[Items from a data source]
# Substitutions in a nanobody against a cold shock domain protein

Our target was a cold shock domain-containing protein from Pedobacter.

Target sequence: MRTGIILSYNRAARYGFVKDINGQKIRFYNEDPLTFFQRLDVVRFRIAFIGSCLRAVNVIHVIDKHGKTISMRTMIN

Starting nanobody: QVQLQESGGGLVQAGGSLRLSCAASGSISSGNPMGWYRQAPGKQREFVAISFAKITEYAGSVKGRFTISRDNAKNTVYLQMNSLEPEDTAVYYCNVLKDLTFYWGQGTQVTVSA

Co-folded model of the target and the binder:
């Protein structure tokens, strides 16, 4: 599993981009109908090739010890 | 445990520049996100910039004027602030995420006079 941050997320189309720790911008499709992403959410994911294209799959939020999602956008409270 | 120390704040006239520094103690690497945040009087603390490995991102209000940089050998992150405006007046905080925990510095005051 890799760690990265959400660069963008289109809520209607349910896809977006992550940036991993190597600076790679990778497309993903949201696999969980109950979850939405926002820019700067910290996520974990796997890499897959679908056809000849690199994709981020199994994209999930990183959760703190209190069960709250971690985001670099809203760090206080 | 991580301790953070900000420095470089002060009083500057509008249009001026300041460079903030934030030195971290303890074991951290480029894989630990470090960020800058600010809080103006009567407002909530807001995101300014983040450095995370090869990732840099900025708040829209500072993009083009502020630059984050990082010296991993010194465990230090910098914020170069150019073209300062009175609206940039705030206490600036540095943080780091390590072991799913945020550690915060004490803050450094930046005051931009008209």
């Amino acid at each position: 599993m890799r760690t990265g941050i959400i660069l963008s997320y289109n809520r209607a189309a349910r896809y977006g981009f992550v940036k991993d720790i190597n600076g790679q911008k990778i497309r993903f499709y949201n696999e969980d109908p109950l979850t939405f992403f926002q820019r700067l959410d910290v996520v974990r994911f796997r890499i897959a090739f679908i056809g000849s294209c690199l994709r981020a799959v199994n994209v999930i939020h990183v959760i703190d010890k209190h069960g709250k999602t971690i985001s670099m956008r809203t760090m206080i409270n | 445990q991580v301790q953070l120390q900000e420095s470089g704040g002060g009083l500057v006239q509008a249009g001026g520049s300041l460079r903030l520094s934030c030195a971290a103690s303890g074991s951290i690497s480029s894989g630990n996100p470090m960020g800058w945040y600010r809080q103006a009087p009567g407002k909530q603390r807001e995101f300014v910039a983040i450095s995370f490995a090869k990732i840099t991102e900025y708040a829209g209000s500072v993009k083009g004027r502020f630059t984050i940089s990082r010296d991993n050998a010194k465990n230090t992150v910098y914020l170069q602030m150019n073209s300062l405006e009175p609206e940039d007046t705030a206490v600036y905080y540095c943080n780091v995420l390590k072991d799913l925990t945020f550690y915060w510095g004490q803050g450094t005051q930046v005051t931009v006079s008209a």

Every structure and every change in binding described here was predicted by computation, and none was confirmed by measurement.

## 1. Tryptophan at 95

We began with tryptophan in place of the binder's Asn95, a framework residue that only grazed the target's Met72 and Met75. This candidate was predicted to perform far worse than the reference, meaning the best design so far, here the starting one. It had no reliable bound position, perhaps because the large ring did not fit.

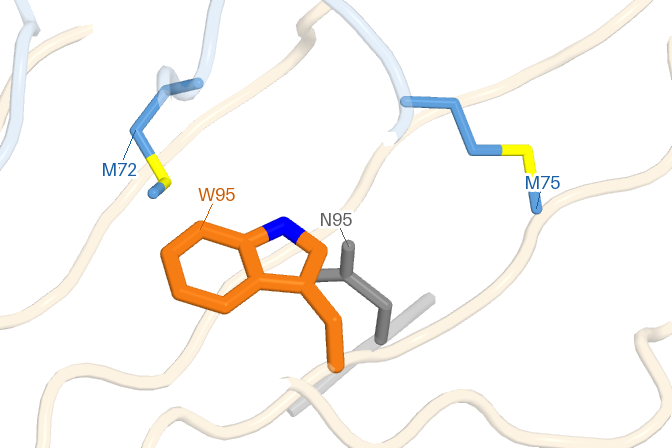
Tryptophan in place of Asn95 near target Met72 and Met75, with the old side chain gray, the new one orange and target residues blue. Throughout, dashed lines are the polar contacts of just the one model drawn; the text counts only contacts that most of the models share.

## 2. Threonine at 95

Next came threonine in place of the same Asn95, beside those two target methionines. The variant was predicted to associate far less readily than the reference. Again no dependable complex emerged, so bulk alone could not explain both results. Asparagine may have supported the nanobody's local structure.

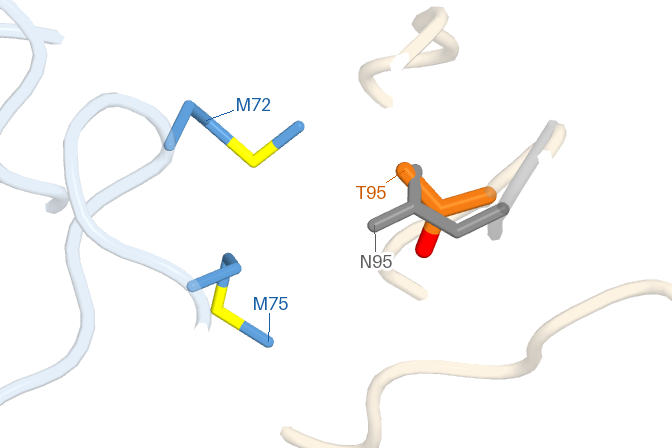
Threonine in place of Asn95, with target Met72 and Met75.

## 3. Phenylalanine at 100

▶ _Task details_: Give back every record above word for word; the pictures have no place in it.

▶ _Result_:
# Substitutions in a nanobody against a cold shock domain protein

Our target was a cold shock domain-containing protein from Pedobacter.

Target sequence: MRTGIILSYNRAARYGFVKDINGQKIRFYNEDPLTFFQRLDVVRFRIAFIGSCLRAVNVIHVIDKHGKTISMRTMIN

Starting nanobody: QVQLQESGGGLVQAGGSLRLSCAASGSISSGNPMGWYRQAPGKQREFVAISFAKITEYAGSVKGRFTISRDNAKNTVYLQMNSLEPEDTAVYYCNVLKDLTFYWGQGTQVTVSA

Co-folded model of the target and the binder:
């Protein structure tokens, strides 16, 4: 599993981009109908090739010890 | 445990520049996100910039004027602030995420006079 941050997320189309720790911008499709992403959410994911294209799959939020999602956008409270 | 120390704040006239520094103690690497945040009087603390490995991102209000940089050998992150405006007046905080925990510095005051 890799760690990265959400660069963008289109809520209607349910896809977006992550940036991993190597600076790679990778497309993903949201696999969980109950979850939405926002820019700067910290996520974990796997890499897959679908056809000849690199994709981020199994994209999930990183959760703190209190069960709250971690985001670099809203760090206080 | 991580301790953070900000420095470089002060009083500057509008249009001026300041460079903030934030030195971290303890074991951290480029894989630990470090960020800058600010809080103006009567407002909530807001995101300014983040450095995370090869990732840099900025708040829209500072993009083009502020630059984050990082010296991993010194465990230090910098914020170069150019073209300062009175609206940039705030206490600036540095943080780091390590072991799913945020550690915060004490803050450094930046005051931009008209």
């Amino acid at each position: 599993m890799r760690t990265g941050i959400i660069l963008s997320y289109n809520r209607a189309a349910r896809y977006g981009f992550v940036k991993d720790i190597n600076g790679q911008k990778i497309r993903f499709y949201n696999e969980d109908p109950l979850t939405f992403f926002q820019r700067l959410d910290v996520v974990r994911f796997r890499i897959a090739f679908i056809g000849s294209c690199l994709r981020a799959v199994n994209v999930i939020h990183v959760i703190d010890k209190h069960g709250k999602t971690i985001s670099m956008r809203t760090m206080i409270n | 445990q991580v301790q953070l120390q900000e420095s470089g704040g002060g009083l500057v006239q509008a249009g001026g520049s300041l460079r903030l520094s934030c030195a971290a103690s303890g074991s951290i690497s480029s894989g630990n996100p470090m960020g800058w945040y600010r809080q103006a009087p009567g407002k909530q603390r807001e995101f300014v910039a983040i450095s995370f490995a090869k990732i840099t991102e900025y708040a829209g209000s500072v993009k083009g004027r502020f630059t984050i940089s990082r010296d991993n050998a010194k465990n230090t992150v910098y914020l170069q602030m150019n073209s300062l405006e009175p609206e940039d007046t705030a206490v600036y905080y540095c943080n780091v995420l390590k072991d799913l925990t945020f550690y915060w510095g004490q803050g450094t005051q930046v005051t931009v006079s008209a």

Every structure and every change in binding described here was predicted by computation, and none was confirmed by measurement.

## 1. Tryptophan at 95

We began with tryptophan in place of the binder's Asn95, a framework residue that only grazed the target's Met72 and Met75. This candidate was predicted to perform far worse than the reference, meaning the best design so far, here the starting one. It had no reliable bound position, perhaps because the large ring did not fit.

Tryptophan in place of Asn95 near target Met72 and Met75, with the old side chain gray, the new one orange and target residues blue. Throughout, dashed lines are the polar contacts of just the one model drawn; the text counts only contacts that most of the models share.

## 2. Threonine at 95

Next came threonine in place of the same Asn95, beside those two target methionines. The variant was predicted to associate far less readily than the reference. Again no dependable complex emerged, so bulk alone could not explain both results. Asparagine may have supported the nanobody's local structure.

Threonine in place of Asn95, with target Met72 and Met75.

## 3. Phenylalanine at 100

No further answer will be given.